Пока бьется сердце - Иван Поздняков
- Категория: Проза / О войне
- Название: Пока бьется сердце
- Автор: Иван Поздняков
- Возрастные ограничения: Внимание (18+) книга может содержать контент только для совершеннолетних
Шрифт:
Интервал:
Закладка:
Пока бьется сердце
Мы отступаем
Дороги Прибалтики забиты войсками и беженцами. Над землей висят густые плотные облака пыли. Ею покрыты кузова автомашин, стволы орудий, армейские двуколки, обмундирование и лица бойцов. На солнце можно смотреть, как через закопченное стекло, не щуря глаза. Ветра нет — душно.

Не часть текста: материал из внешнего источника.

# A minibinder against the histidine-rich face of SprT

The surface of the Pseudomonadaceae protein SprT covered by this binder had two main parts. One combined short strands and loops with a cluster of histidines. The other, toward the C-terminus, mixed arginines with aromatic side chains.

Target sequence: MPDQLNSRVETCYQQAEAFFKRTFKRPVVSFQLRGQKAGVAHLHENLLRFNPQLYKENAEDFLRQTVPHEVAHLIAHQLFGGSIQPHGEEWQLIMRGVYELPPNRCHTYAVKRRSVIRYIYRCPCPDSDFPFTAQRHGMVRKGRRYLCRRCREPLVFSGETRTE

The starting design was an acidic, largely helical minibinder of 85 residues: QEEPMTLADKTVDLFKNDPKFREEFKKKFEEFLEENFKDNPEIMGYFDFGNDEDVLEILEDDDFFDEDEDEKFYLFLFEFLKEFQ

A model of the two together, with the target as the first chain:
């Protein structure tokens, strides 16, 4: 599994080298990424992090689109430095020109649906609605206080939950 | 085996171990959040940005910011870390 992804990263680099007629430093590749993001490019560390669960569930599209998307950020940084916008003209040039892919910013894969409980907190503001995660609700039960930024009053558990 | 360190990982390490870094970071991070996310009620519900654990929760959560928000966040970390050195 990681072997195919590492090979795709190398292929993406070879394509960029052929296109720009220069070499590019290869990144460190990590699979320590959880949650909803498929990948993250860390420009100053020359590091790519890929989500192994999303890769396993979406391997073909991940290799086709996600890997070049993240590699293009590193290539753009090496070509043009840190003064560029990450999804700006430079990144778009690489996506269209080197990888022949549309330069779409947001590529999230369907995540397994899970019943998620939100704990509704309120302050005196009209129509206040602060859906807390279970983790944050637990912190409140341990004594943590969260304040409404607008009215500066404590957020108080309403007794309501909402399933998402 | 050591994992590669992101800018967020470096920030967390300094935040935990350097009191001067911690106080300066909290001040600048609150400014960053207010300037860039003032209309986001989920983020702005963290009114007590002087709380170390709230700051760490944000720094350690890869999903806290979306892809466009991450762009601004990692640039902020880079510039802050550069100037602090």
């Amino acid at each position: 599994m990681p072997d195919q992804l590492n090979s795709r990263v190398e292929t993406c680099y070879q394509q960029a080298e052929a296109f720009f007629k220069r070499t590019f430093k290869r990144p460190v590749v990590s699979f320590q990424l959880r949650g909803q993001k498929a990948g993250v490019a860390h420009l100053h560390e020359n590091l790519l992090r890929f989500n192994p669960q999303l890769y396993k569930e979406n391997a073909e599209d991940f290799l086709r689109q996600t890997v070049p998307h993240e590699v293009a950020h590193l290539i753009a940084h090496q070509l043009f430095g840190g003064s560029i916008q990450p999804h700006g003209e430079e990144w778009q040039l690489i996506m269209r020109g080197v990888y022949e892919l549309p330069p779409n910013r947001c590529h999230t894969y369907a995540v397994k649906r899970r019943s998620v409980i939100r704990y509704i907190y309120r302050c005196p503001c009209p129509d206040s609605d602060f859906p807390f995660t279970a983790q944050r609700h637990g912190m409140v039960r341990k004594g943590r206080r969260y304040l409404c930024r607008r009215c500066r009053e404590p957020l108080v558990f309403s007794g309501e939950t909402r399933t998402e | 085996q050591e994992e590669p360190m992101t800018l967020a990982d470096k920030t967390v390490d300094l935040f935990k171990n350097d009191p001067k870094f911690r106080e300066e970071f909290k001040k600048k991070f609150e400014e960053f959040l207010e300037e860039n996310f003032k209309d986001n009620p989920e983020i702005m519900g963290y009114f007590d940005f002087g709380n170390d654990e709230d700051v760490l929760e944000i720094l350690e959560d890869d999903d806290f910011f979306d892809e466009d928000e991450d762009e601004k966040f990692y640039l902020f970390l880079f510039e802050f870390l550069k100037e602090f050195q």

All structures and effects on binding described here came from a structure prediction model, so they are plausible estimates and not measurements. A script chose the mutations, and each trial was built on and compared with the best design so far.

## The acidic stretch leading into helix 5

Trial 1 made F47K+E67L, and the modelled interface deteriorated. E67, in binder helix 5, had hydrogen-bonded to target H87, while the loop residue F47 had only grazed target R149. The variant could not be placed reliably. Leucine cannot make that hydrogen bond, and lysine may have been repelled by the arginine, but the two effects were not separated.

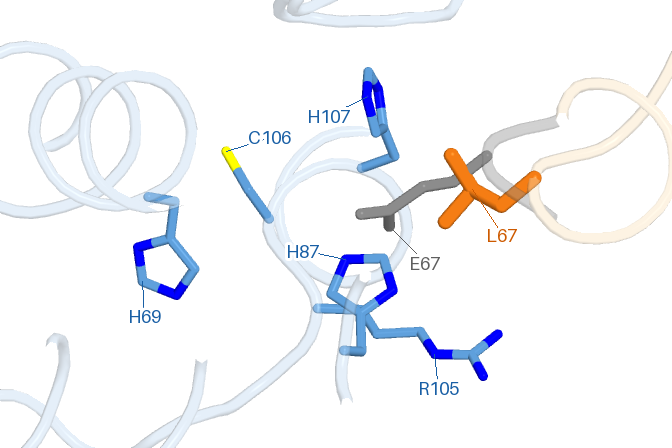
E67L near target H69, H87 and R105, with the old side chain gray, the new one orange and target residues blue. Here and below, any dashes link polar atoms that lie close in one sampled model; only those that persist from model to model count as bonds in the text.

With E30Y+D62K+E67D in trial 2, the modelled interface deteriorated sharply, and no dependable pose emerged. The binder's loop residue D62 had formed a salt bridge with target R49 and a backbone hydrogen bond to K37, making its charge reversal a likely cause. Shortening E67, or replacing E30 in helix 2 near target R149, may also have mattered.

Голоса людей, выкрики ездовых, рокот моторов, лязг гусениц, тарахтенье походных кухонь — все слилось в тысячеголосый, раскатистый гул, напоминающий шум весенней реки. Да и сам этот поток из людей и машин похож на бурную реку, нивесть откуда хлынувшую на спокойные и тихие поля Прибалтики, лежавшие до этого в сладкой июньской дреме.

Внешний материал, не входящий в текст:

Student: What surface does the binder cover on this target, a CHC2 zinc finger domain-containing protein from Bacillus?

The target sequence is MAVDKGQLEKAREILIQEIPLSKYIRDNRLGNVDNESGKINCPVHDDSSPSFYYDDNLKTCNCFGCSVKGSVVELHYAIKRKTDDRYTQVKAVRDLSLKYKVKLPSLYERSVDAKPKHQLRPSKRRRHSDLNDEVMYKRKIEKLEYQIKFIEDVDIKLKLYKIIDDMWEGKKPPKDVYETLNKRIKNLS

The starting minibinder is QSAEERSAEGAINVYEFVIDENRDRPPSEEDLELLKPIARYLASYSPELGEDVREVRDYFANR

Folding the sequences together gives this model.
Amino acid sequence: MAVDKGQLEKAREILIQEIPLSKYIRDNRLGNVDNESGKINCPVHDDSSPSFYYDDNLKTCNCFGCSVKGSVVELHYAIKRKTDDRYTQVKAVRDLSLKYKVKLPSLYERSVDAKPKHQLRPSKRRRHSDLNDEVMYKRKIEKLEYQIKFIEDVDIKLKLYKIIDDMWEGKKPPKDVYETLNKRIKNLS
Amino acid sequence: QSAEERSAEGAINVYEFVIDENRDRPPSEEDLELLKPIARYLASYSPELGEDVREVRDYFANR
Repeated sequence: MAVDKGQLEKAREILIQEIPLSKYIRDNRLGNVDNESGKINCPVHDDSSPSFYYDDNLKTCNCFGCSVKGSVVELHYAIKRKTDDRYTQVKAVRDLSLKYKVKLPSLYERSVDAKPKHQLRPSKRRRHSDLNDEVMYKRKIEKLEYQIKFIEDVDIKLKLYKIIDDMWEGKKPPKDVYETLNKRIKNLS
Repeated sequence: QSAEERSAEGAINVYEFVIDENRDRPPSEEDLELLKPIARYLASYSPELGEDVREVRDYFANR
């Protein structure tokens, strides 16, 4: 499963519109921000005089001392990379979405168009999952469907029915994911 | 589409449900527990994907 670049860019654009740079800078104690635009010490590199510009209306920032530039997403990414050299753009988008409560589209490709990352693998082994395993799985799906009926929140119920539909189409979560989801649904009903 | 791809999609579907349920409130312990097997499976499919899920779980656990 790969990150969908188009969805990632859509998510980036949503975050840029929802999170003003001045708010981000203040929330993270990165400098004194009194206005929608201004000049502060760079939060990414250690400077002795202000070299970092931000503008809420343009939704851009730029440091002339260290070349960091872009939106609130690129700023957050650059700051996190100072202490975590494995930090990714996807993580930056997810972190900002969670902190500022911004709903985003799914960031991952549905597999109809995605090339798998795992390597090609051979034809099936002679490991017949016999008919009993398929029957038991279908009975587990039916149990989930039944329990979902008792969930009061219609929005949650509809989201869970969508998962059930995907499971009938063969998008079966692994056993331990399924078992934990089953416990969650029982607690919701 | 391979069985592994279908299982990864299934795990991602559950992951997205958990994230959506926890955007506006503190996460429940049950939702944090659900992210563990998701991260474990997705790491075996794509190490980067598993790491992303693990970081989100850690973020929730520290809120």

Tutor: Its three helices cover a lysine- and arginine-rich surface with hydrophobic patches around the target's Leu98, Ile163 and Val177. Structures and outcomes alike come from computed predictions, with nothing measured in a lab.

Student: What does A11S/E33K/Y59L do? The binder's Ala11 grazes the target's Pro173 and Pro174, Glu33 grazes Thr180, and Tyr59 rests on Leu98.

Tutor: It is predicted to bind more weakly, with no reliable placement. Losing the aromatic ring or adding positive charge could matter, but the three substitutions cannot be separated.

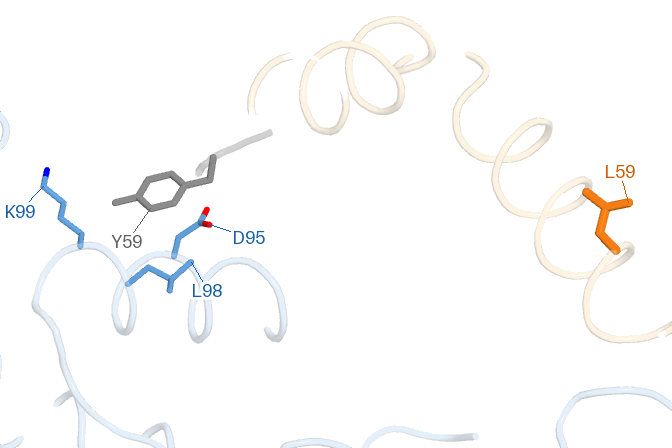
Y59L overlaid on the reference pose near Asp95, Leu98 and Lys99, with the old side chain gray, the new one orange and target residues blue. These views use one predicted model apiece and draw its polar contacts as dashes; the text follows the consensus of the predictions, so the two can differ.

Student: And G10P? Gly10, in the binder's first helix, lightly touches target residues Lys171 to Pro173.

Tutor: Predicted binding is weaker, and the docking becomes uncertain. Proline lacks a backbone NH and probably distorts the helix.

Полуторка прыгает на рытвинах и выбоинах, скрипит кабиной, надрывисто и хрипло сигналит. В кузове — ребята нашей роты. В кабине — командир взвода техник-лейтенант Воробьев.
Наш милый обжора командир танка Николай Медведев верен себе. Этот низенький двадцатидвухлетний парень весело поглядывает по сторонам, будто все, что творится сейчас вокруг, его мало касается. Он единственный среди нас человек, который не унывает. Пальцами-коротышками не спеша развязывает вещмешок, извлекает оттуда аккуратно завернутый в пергамент кусок шпига, пачку галет, раскладывает все это на коленях и обводит нас взглядом.
— Закусим что ли?..
— Убери! — зло произносит башенный стрелок Борис Царин. Красивые карие глаза его немного печальны, тонкие губы плотно сжаты.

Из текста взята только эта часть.